I’m just back from a week in Orkney, where the Middle Ages seems like a recent blip in a 5000 year history, so my next account of the International Medieval Congress in Leeds may be particularly disconnected. But I wanted to report (as requested) on the single most thought-provoking session I went to at Leeds: the round table on complexity science and the humanities.

It wasn’t strictly a round table, but instead a couple of presentations. The first was by Serge Galam who calls himself the first ‘social physicist’, but who was doing what I’d call mathematical modelling of opinion dynamics. The examples he was using were from modern elections (and he’s apparently been quite successful in predicting possible outcomes), but he was arguing that such models could also be used for the spread of religious belief.

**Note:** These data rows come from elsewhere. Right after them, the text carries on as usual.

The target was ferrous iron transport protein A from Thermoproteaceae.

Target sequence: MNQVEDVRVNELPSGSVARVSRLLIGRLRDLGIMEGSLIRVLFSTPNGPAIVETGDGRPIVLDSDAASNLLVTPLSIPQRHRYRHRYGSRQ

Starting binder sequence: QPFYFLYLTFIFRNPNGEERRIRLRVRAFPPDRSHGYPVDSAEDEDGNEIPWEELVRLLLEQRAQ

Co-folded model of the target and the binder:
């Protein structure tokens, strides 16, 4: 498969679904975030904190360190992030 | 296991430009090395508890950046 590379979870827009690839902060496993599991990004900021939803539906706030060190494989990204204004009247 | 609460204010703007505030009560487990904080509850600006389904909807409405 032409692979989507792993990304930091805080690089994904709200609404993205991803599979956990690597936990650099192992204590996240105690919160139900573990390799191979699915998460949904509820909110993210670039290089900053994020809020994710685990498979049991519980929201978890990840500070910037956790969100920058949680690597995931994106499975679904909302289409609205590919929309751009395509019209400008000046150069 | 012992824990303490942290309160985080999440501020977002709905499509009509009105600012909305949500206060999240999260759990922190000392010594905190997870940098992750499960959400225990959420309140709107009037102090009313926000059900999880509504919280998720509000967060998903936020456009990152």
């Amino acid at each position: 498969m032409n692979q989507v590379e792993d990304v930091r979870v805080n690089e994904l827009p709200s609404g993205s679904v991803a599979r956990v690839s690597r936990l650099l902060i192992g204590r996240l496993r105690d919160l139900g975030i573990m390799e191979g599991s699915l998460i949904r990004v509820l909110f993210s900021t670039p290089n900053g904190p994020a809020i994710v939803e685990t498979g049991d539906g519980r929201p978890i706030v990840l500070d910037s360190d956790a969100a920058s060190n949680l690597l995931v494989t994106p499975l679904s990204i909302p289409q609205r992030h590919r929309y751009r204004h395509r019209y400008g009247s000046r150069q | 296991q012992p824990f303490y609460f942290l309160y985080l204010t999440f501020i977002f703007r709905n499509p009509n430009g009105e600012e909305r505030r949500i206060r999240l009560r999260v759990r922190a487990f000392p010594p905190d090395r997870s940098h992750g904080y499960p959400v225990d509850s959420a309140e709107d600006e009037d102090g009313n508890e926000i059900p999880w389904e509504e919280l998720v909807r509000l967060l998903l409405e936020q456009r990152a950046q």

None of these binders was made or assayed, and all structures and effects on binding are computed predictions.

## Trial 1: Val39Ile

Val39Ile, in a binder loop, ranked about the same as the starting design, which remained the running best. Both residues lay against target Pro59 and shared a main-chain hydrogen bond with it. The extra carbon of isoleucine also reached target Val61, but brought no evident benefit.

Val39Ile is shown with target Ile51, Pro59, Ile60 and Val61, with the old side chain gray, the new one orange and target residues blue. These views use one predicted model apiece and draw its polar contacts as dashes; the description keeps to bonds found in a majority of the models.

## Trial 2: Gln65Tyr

I’ve always been suspicious of attempts to model human behaviour in this way, because they seem too simplistic, but what dawned on me in this talk was that even with a very basic model, you start getting non-intuitive results. Serge started with a simple yes-no or two party decision, and a framework of two separate mechanisms for opinion forming. One was external, acting directly on an individual (like marketing in elections), the other was internal, arising from the dynamics of interactions between people (referred to as agents here). He was just interested in the internal influences and used external factors to provide an initial parameter: the influence of the advertising produced initial conditions of say 24% of agents for the motion and 76% against. Serge then worked with a model in which there were three kinds of agents: inflexible (who never shift their opinion), floater (who has an opinion but is ready to shift if given more arguments by the other side) and contrarian (who wants to be different to the local or global consensus, regardless of what this is). He used a simplified model of opinion forming in which groups of these agents met at random and used a local majority rule – those agents whose views could change were changed based on the majority within the group. (This may actually be closer to election psychology than more high-minded views that people are independently convinced by the quality of the arguments). The groups were then reshuffled at random and the process repeated until a stable outcome was achieved.

If you had only floating agents, the outcome was fairly predictable: the initial majority always win over everyone. But the moment you added either contrarians or the inflexible, you got more interesting patterns. With a few contrarians (up to about 10%) you got a stable situation with a majority and a minority view. If you have more contrarians (more than about 17%), you end up with views splitting 50-50, even if one side started with a strong majority. Serge was arguing that contrarians were more common in the modern world (which seems intuitively plausible, though very hard to demonstrate), and that this posed a real problem for democracies, where you’ll increasingly get very close elections.

If instead of contrarians, you have inflexible agents, the dynamics are even more alarming, in some ways. If you only have inflexible people on one side, if there are more than 17% of them, their side will always win, whatever the initial conditions. (I thought of the 27% thinking George W Bush was doing a good job as president and winced). Of course, in practice there are inflexible people on both sides of most arguments, but the side with more inflexible people is definitely at an advantage, and can gain a large majority from a relatively unfavourable position.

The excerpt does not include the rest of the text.